The Judge didn’t want to produce the actual recording from December 2008 of what I said in one sentence that was my own, and very real ‘landmark’ Contempt of Court… ruling.
(The 23rd June 2010 was also the same day the for example Australian Labour PM Rudd flipped to become Foreign Secretary)
It turned out a Paul Harris SC who works for Doughty (supposedly in Hong Kong) who I had never actually met or instructed before he was imposed on me, and purported to briefly represent me, had failed to disclose his very serious ‘conflict of interest’ (before he too illegally tried to stop me ‘blowing the whistle’ while on the witness stand in the High Court on June 21st 2010 before I ‘won’ the malicious prosecution brought against me by Johnson using the false pretext of ‘trespass’ in the Court of Appeal, before Johnson set about round two (that could not logically have had anything to do with me) and was while Brian was in Germany, including in hospital.
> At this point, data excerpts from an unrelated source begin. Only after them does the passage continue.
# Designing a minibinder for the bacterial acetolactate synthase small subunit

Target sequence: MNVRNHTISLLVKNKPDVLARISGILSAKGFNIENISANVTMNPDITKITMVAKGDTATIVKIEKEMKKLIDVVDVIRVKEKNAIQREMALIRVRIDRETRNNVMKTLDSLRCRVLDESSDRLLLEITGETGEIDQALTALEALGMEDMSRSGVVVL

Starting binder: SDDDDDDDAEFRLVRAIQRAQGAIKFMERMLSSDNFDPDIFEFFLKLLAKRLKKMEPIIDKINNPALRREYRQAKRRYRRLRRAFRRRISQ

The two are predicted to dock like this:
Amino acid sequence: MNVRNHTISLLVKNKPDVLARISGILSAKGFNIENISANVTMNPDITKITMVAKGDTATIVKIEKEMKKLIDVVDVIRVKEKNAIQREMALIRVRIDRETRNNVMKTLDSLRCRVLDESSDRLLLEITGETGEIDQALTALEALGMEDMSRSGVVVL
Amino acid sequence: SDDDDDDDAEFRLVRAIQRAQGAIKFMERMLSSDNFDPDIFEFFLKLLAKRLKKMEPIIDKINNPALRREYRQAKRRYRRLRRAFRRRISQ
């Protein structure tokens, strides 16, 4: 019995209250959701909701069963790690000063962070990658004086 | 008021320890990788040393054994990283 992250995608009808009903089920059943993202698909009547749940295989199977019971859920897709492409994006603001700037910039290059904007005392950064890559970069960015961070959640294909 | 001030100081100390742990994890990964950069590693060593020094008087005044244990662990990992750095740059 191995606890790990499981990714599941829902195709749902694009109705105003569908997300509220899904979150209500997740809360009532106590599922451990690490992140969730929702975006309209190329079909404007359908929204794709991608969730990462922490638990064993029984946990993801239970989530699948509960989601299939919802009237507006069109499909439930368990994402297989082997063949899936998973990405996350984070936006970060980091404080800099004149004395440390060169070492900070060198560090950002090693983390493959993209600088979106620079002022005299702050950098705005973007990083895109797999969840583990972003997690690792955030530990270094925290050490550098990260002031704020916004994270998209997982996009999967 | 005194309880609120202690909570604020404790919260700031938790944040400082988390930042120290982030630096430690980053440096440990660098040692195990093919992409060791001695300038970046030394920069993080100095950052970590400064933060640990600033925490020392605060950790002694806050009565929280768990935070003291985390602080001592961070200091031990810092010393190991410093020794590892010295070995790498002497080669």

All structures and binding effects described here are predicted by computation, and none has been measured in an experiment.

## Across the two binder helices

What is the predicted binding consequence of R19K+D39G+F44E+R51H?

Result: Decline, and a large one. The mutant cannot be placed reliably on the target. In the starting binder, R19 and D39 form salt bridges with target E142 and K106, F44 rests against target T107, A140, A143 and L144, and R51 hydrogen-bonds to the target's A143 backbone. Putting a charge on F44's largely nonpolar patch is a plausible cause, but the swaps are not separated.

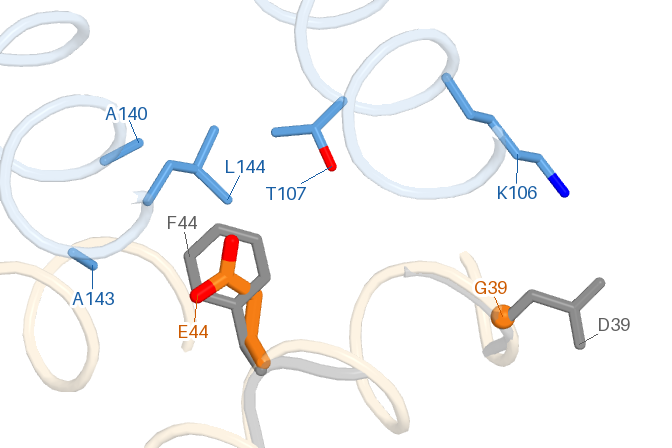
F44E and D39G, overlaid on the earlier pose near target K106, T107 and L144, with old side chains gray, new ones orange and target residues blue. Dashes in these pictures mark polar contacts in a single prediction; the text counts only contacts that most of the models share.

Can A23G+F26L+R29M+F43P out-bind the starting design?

However the legal reality is while Johnson was grandstanding about having ‘round two’ (while Brian was in Germany) I had in reality ‘won’ a different HQ11X00563 in January 2011 which was fronted by Westminster Council but involved Johnson et al too (long before 4th May 2012 when Johnson and Livingstone had done the rounds about another Mayoral election which I do not even personally remember because I was being subjected to so much state violence) I remember shortly afterwards, that one of Johnson’s now former wives from his harem, not only posed as a ‘human rights’ lawyer defending him (his latest partner was at that time posing as yet another ‘adviser’) when she gave her ten pence worth in the London Evening Standard on the 18th May 2012, about the political distraction of new legislation being very violently against me, at that time, by her own partner, Johnson. (I just responded that if the now another former partner of Johnson was a real human rights lawyer, she wouldn’t want to see people being arrested and lose their jobs because they peacefully opposed politicians) The former and current members of Johnson’s harem did know the distraction of the ‘new’ legislation (after ss 132-138 SOCPA 2005) only happened because Johnson was responsible for the premeditated political torture and attempted murder of me to further his own political career. The former Australian Labour PM & FM Rudd also undeniably knew his partner only collected a $1.4 billion dollar brown envelope from the British Tories while… Rudd was himself in public office, because they both agreed to illegally cover up the premeditated political torture and attempted murder of me, which was the worst kept ‘secret’ in ‘Westminster Village’.
I have nevertheless established an important universal legal precedent or two.